Tong Hall, a Queen Anne manor house built in the late 17th century, replaced an older building—a capital messuage (manor house) is recorded in 1343 as part of the holdings of the Tong family, but was destroyed by fire around 1700. In 1702 Sir George Tempest built the present Tong Hall to designs by Theophilus Shelton. Further alterations took place in 1773 under the direction of architect John Platt. The estate and hall remained with the Tempest family until 1941, when the hall was subsequently used for a number of functions such as a Co-operative Youth Centre, a training college, a hall of residence, a museum, and its current use as a business centre.
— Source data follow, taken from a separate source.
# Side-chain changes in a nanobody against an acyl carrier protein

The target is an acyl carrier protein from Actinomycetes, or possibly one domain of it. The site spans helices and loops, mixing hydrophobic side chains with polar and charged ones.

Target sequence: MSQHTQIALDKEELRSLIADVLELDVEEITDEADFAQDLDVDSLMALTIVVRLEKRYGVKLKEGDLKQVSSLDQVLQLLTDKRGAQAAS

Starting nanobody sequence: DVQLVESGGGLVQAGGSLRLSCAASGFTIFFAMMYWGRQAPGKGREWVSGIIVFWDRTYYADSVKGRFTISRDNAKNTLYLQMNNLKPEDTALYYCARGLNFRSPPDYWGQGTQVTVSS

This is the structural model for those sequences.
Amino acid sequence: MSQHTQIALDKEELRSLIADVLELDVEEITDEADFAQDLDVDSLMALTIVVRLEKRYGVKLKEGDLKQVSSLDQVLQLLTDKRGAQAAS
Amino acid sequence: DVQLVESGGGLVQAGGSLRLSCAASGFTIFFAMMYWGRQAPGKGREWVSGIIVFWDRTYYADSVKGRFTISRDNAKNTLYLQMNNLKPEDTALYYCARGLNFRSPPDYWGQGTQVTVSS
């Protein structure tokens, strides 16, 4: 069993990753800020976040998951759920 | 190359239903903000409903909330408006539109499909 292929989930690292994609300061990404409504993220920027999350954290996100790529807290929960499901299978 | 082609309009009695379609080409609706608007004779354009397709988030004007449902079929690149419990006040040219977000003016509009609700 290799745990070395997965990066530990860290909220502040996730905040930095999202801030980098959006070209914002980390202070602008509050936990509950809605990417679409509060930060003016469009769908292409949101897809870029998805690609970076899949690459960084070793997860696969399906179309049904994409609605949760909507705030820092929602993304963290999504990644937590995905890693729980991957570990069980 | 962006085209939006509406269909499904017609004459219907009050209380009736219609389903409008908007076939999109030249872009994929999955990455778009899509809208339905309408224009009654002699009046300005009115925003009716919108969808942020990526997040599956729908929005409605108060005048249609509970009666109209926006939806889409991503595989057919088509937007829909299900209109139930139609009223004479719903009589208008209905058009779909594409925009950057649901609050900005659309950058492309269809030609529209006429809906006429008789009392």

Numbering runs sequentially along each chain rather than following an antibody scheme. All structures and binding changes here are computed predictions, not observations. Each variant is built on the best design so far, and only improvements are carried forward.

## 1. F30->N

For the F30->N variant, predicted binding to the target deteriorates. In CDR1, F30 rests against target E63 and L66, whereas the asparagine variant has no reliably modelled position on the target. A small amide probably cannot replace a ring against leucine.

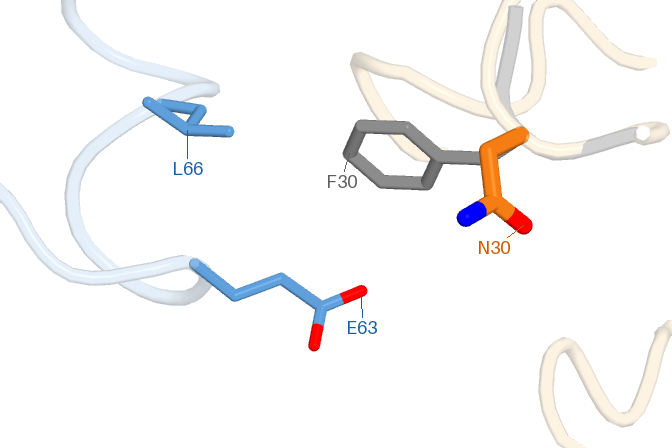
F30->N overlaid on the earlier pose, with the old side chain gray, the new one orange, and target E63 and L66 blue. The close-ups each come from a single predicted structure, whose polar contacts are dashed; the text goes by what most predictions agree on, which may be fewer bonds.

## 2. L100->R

St James Church is the village's listed parish church (see the history section above). The 12th-century chapel situated on Tong Lane formed the southern boundary of Tong Park. Other structures included a water corn mill, documented in 1218/19. Archaeological investigations in 1979 found the remains of a probable earlier chapel, dating to the 11th century, standing within the foundations of the 12th-century chapel. A grave marker found during these works implies that there was a burial ground here prior to the 12th century, suggesting that Tong was possibly a pre-Conquest settlement.

A former schoolroom opposite the parish church is used as a village gathering place, and a learning centre. The village post office operated from these premises, but following recent post office closures, it is no longer operational.

On Tong Lane there is the Innovation Motorsports rally (and four by four) testing centre drive, a testing facility used by professional rally teams to ensure their up-and-coming drivers are up to scratch, before the major European rallies.